她飞快转头闭眼,却发现预想中的撞击并没有出现,大鹅被栅栏拦住了。
“算了算了,不和你一般见识,吃吧吃吧,多吃点,长胖点就更飞不起来了。”
喂完鹅,太阳已经是半挂在天上了,温度却是半点都没下去,贴近地面的皮肤都能感受到地面在发烫。
她趴在凉亭的栏杆上往外看,企图能找到霍随的影子,但一眼望去,除了排列整齐的房子就是成片的绿色。
就算能看到人,那也缩成了一个黑点,无法辨认。
霍随是太阳下山之后回来的,手上拿着钓鱼竿和水桶。
他带着一身燥热进屋,初虞不知道从哪里找到了一副扑克,一个人在客厅玩排火车。
“你回来了?我本来想帮忙煮饭,但是没找到米。”
“后来想想我也不知道该怎么煮,就不浪费粮食了。”
“嗯,”霍随应了她一声,倒了杯水喝,“晚上想吃水煮鱼还是清蒸?”
“红烧也可以。”
“你下午去抓鱼了?”
她也不排火车了,起身朝他走过去。
“不是,钓鱼。”他给她展示了一下水桶。
他本来是想去节目组安排的鱼池,途经另一个更大的鱼塘时被严叔叫住了。
这个鱼塘也是严叔的,平时是对外收费的,岸边还立了几个伞棚给钓客遮阳。
严叔知道霍随是借住在他家里录节目的嘉宾,热情得上前询问,得知他要顶着大太阳去鱼塘钓鱼,直接招呼他留在这边。

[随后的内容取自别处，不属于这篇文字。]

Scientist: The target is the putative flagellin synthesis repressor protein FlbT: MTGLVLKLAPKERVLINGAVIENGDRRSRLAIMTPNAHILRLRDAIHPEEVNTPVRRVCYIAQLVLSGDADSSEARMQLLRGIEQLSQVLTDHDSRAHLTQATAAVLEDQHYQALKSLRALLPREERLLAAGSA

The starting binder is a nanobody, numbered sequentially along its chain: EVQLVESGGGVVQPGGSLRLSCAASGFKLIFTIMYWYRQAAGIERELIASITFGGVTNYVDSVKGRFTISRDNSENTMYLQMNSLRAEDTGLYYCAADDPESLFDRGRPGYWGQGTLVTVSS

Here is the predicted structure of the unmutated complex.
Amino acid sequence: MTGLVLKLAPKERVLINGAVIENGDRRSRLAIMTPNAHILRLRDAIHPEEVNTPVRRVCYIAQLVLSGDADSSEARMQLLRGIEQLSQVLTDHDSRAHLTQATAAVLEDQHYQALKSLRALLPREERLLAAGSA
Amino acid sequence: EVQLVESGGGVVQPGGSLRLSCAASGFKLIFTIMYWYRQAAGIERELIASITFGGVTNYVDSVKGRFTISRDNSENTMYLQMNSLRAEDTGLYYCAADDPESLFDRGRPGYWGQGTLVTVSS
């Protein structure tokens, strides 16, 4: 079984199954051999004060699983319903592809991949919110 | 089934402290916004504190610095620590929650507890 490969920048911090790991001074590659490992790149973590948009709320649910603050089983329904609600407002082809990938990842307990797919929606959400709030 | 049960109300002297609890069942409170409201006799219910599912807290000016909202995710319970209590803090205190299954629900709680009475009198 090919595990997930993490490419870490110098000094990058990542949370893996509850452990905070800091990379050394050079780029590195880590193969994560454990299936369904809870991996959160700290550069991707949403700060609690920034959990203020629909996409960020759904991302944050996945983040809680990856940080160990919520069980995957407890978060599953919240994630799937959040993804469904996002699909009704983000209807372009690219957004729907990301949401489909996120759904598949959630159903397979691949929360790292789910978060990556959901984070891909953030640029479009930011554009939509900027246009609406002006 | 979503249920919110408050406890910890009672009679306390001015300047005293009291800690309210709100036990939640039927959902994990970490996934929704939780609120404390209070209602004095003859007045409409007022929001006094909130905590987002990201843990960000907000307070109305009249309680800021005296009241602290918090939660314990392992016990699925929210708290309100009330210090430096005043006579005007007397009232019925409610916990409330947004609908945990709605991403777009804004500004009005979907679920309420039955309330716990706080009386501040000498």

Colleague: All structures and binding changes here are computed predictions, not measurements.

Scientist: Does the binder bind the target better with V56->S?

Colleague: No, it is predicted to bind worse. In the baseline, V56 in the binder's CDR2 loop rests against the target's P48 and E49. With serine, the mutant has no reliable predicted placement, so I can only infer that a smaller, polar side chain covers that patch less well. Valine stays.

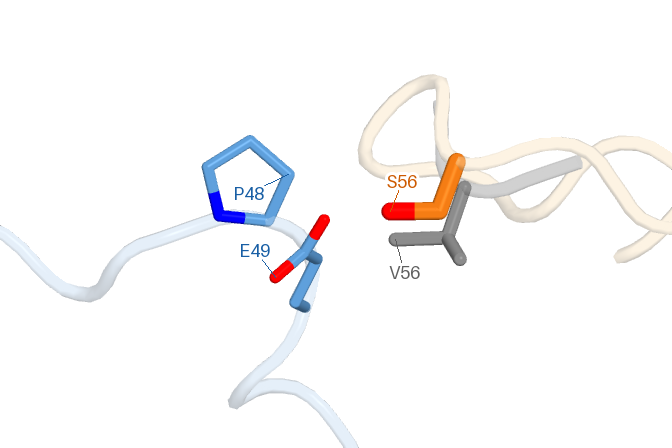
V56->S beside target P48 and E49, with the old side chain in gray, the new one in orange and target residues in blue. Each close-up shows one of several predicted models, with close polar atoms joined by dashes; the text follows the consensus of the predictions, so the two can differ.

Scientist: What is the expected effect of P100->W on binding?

“去那边没点遮阳的东西,这么热的天人会出事的,你就在这边钓,叔不收你的钱。”
霍随一开始是拒绝的,最后推来推去变成了可以赊账,他这才留下来。
一个下午他也就钓了两条鱼,一条鲈鱼一条鲫鱼,好在他们就两个人,已经够吃两顿了。
“啊,你还会钓鱼啊,好厉害啊!”初虞礼貌性地夸了他两句,然后才回答他的问题,“清蒸吧。”
霍随点了点头,还没歇一会儿就起身去厨房煮饭,初虞想跟进去围观,被他拦住了。
“厨房油烟大。”
初虞从善如流地退了出去,嘴里念念叨叨:“唉,弹幕又该骂了吧,但是我不在乎,气不到我略略略。”